À l’approche du Ramadhan, l’organisation du quotidien prend une dimension particulière chez les personnes atteintes de diabète. Entre spiritualité, discipline alimentaire et impératifs de santé, le jeûne devient un exercice d’équilibre où la prévention et l’anticipation sont essentielles.
Contrairement aux idées reçues, le diabète n’exclut pas systématiquement le jeûne, mais impose des règles claires. Pour de nombreux diabétiques, le mois sacré se prépare avant l’apparition du croissant lunaire. Consultations médicales, ajustement des traitements, réorganisation des repas et écoute attentive du corps deviennent les piliers d’un jeûne sécurisé.
L’anticipation: la clé d’un mois sacré sans risques
«Le plus important est de ne pas improviser», explique un diabétique de type 2, habitué à jeûner depuis plusieurs années. Quelques semaines avant le Ramadhan, il consulte son médecin pour évaluer les risques et adapter son traitement, car le jeûne modifie les horaires des prises alimentaires et peut entraîner des variations importantes de la glycémie.
Les professionnels de la santé insistent. Certains profils, notamment les diabétiques mal équilibrés, sous insuline ou présentant des complications peuvent être dispensés du jeûne. La décision médicale reste avant tout une mesure de protection.
L’équilibre nutritionnel entre Iftar et Shour
Durant le mois sacré, l’alimentation doit obéir à un rituel strict. Le repas du shour, étant fondamental, doit être équilibré, riche en fibres et en sucres lents afin d’éviter les hypoglycémies en journée. Il faut privilégier le pain complet, les légumes, les œufs, les produits laitiers et éviter les aliments trop salés ou trop sucrés.
À la rupture du jeûne, la modération est de mise. «On a souvent tendance à vouloir compenser la journée de jeûne, et c’est là que les risques augmentent», confie une patiente diabétique. Les dattes, traditionnelles à l’iftar consommées en quantité limitée doivent être accompagnées d’un repas équilibré, pauvre en fritures et en sucres rapides.
Autosurveillance et signes d’alerte impératifs
L’autosurveillance glycémique est indispensable. Prendre sa glycémie ne rompt pas le jeûne, rappellent les spécialistes. Fatigue excessive, vertiges, sueurs ou troubles de la vision sont, par contre, des signes d’alerte. En cas d’hypoglycémie ou d’hyperglycémie sévère, rompre le jeûne devient une obligation médicale et religieuse.
L’hydratation, souvent négligée, joue également un rôle central. Entre l’iftar et le shour, les diabétiques s’efforcent de boire régulièrement de l’eau et d’éviter les boissons sucrées.

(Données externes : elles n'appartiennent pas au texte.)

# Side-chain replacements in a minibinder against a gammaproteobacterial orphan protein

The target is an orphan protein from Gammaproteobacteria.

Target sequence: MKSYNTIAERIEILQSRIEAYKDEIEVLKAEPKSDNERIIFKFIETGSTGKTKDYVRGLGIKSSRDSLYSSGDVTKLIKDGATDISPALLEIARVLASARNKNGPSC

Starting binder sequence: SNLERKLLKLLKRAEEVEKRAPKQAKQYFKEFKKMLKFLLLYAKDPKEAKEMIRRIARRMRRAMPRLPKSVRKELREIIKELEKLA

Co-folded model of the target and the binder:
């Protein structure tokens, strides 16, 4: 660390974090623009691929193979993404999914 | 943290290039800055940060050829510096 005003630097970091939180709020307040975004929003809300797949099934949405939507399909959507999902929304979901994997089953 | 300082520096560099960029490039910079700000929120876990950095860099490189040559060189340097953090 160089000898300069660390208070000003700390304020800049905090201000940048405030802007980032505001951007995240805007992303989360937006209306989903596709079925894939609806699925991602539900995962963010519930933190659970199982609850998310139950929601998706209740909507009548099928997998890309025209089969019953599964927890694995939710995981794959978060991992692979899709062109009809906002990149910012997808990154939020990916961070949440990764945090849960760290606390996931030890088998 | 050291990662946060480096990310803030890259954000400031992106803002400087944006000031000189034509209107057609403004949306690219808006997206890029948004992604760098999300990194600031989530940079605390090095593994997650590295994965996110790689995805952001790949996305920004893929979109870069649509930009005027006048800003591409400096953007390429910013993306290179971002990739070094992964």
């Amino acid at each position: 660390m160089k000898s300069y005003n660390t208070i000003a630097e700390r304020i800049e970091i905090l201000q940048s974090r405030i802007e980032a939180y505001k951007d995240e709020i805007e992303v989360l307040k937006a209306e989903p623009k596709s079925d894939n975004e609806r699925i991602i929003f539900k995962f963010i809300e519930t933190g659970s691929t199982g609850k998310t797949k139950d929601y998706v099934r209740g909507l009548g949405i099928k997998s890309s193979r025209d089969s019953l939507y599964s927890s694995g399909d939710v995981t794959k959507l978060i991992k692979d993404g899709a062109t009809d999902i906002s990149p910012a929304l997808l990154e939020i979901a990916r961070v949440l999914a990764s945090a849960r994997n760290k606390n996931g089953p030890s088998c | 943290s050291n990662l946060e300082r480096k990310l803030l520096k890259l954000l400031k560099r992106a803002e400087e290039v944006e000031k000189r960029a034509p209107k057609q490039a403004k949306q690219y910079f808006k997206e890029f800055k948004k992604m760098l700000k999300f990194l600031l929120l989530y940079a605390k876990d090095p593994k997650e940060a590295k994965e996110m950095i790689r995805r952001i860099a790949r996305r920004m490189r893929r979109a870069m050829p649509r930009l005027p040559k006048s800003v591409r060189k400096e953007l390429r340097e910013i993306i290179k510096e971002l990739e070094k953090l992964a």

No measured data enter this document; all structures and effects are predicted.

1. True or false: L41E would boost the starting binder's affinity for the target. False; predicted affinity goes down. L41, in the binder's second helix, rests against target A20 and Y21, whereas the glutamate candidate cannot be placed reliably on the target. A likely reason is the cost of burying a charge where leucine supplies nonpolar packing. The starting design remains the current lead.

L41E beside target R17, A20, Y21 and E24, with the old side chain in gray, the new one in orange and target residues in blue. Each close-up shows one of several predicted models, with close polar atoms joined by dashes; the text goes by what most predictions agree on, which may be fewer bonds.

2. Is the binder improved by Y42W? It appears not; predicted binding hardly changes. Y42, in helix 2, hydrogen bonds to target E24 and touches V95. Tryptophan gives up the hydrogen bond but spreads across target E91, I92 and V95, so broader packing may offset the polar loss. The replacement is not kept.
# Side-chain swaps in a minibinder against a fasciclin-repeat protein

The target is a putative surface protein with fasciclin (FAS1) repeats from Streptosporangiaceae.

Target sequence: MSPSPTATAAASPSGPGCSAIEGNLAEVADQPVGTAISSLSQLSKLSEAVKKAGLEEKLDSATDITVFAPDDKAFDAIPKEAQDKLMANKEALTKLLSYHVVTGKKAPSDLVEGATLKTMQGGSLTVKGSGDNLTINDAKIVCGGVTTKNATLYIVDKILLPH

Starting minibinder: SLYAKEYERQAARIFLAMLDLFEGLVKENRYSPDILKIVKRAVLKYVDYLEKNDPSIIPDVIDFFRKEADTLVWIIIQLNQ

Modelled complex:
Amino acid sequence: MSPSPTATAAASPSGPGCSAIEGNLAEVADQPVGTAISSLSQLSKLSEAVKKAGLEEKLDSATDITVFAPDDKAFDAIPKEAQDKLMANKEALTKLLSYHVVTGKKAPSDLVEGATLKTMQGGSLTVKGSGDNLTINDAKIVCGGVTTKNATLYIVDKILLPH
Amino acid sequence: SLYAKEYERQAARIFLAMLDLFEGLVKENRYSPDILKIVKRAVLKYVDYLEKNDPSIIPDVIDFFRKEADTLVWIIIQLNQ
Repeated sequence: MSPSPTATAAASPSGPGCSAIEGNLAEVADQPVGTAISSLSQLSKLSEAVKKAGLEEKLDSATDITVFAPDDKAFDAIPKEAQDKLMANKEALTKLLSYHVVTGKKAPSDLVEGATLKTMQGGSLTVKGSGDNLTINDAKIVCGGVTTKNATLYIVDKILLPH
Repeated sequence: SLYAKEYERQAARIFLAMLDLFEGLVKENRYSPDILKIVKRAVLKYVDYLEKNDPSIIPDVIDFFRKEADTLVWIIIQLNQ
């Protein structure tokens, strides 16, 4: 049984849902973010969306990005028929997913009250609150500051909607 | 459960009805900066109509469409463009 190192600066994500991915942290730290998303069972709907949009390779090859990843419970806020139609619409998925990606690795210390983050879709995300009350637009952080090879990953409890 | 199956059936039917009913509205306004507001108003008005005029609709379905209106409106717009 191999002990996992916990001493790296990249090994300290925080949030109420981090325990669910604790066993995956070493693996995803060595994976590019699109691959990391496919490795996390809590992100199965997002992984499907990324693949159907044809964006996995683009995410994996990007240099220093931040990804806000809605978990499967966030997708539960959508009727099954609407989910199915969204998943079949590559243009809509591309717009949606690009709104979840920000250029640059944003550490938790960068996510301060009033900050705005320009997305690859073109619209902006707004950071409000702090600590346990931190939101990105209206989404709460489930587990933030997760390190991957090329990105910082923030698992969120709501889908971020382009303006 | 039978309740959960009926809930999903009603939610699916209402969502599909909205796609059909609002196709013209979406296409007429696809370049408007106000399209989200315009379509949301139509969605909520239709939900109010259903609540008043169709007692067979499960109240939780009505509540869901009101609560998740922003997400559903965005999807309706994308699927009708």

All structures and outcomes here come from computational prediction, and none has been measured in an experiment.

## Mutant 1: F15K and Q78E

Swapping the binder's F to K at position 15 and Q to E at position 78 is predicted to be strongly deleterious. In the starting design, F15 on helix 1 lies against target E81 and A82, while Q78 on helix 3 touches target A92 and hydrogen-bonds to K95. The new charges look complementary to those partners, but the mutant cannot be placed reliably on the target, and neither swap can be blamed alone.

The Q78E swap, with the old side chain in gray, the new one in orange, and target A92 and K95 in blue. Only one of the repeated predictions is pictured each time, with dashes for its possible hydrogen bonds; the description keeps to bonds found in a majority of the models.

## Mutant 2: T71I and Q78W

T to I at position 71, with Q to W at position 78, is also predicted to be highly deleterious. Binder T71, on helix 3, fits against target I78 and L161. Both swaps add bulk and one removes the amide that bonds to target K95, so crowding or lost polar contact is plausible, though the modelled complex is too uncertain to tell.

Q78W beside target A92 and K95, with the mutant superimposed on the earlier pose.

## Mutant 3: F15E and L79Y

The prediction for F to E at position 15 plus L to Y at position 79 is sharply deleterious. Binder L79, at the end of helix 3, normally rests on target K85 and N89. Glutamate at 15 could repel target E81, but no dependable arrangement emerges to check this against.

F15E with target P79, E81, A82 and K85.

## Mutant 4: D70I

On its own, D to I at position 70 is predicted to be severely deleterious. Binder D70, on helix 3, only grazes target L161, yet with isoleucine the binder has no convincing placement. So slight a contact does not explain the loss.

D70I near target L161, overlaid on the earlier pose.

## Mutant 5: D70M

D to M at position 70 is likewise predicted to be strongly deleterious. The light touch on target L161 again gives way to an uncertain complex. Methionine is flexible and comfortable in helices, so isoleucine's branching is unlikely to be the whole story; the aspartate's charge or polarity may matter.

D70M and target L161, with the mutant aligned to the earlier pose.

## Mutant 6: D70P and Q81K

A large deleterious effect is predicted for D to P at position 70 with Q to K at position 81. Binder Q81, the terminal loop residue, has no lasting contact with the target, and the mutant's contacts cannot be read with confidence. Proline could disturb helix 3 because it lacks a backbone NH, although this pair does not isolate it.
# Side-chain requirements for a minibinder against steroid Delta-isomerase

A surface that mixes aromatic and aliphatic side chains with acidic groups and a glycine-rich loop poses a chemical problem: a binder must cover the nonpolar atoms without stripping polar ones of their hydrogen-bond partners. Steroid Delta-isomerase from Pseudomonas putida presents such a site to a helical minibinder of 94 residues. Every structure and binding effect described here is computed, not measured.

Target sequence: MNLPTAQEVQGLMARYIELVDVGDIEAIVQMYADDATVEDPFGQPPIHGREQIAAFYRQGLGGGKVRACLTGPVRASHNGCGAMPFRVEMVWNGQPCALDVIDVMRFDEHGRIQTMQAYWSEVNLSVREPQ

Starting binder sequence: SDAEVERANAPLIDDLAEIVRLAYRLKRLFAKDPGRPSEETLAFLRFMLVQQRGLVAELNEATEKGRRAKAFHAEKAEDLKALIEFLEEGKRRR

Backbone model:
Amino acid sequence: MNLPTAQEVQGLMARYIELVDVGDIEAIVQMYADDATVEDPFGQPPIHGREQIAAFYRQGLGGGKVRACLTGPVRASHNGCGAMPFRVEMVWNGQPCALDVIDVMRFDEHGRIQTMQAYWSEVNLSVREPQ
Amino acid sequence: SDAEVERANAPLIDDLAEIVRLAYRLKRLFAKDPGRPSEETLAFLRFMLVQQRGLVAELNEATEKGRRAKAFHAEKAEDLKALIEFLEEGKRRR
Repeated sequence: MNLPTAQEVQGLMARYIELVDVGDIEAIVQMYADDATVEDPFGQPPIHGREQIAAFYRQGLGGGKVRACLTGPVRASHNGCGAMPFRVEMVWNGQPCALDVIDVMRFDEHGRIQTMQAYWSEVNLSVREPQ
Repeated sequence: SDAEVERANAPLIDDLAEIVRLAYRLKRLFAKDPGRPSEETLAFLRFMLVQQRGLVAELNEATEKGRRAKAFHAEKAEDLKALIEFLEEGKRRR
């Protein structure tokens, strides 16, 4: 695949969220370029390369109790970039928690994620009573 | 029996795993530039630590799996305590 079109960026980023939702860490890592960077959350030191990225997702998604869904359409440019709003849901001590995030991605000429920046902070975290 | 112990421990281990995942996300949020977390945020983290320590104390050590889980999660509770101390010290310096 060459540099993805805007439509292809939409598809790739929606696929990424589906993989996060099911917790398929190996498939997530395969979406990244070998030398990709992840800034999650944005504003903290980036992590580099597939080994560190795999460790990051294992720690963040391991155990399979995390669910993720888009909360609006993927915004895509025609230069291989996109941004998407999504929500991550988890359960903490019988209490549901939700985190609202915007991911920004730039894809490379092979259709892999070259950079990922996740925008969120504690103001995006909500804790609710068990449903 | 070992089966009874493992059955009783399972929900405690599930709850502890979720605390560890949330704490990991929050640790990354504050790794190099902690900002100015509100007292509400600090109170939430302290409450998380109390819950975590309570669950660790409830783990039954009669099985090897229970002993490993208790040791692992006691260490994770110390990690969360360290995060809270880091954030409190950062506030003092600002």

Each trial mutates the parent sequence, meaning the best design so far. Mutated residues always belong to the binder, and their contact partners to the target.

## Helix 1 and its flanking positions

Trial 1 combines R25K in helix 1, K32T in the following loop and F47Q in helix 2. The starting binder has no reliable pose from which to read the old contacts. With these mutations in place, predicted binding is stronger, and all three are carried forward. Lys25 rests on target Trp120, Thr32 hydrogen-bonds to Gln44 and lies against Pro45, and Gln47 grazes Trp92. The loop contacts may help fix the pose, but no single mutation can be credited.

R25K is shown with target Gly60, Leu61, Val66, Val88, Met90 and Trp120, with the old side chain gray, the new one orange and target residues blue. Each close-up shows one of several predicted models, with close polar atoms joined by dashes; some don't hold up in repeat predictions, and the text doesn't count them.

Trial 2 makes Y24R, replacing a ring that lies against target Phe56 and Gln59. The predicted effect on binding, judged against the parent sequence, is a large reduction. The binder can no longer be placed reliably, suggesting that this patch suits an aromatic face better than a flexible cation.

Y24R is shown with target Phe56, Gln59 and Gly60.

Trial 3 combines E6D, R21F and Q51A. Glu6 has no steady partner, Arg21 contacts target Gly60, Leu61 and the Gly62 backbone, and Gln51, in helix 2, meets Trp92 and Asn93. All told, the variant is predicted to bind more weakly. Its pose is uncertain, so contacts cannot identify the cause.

La responsabilité au cœur de la pratique religieuse
Pour de nombreux patients, Ramadhan est l’occasion d’adopter de meilleures habitudes, comme la réduction du grignotage, une meilleure régularité des repas et parfois une amélioration de l’équilibre glycémique. Mais cela n’est possible qu’avec une organisation rigoureuse et un suivi médical adapté.
Jeûner en étant diabétique est avant tout un acte de responsabilité envers soi-même. Entre foi et santé, le mois sacré rappelle que la préservation de la vie demeure une priorité. Le jeûne, lorsqu’il est pratiqué, doit l’être dans le respect du corps et de ses limites.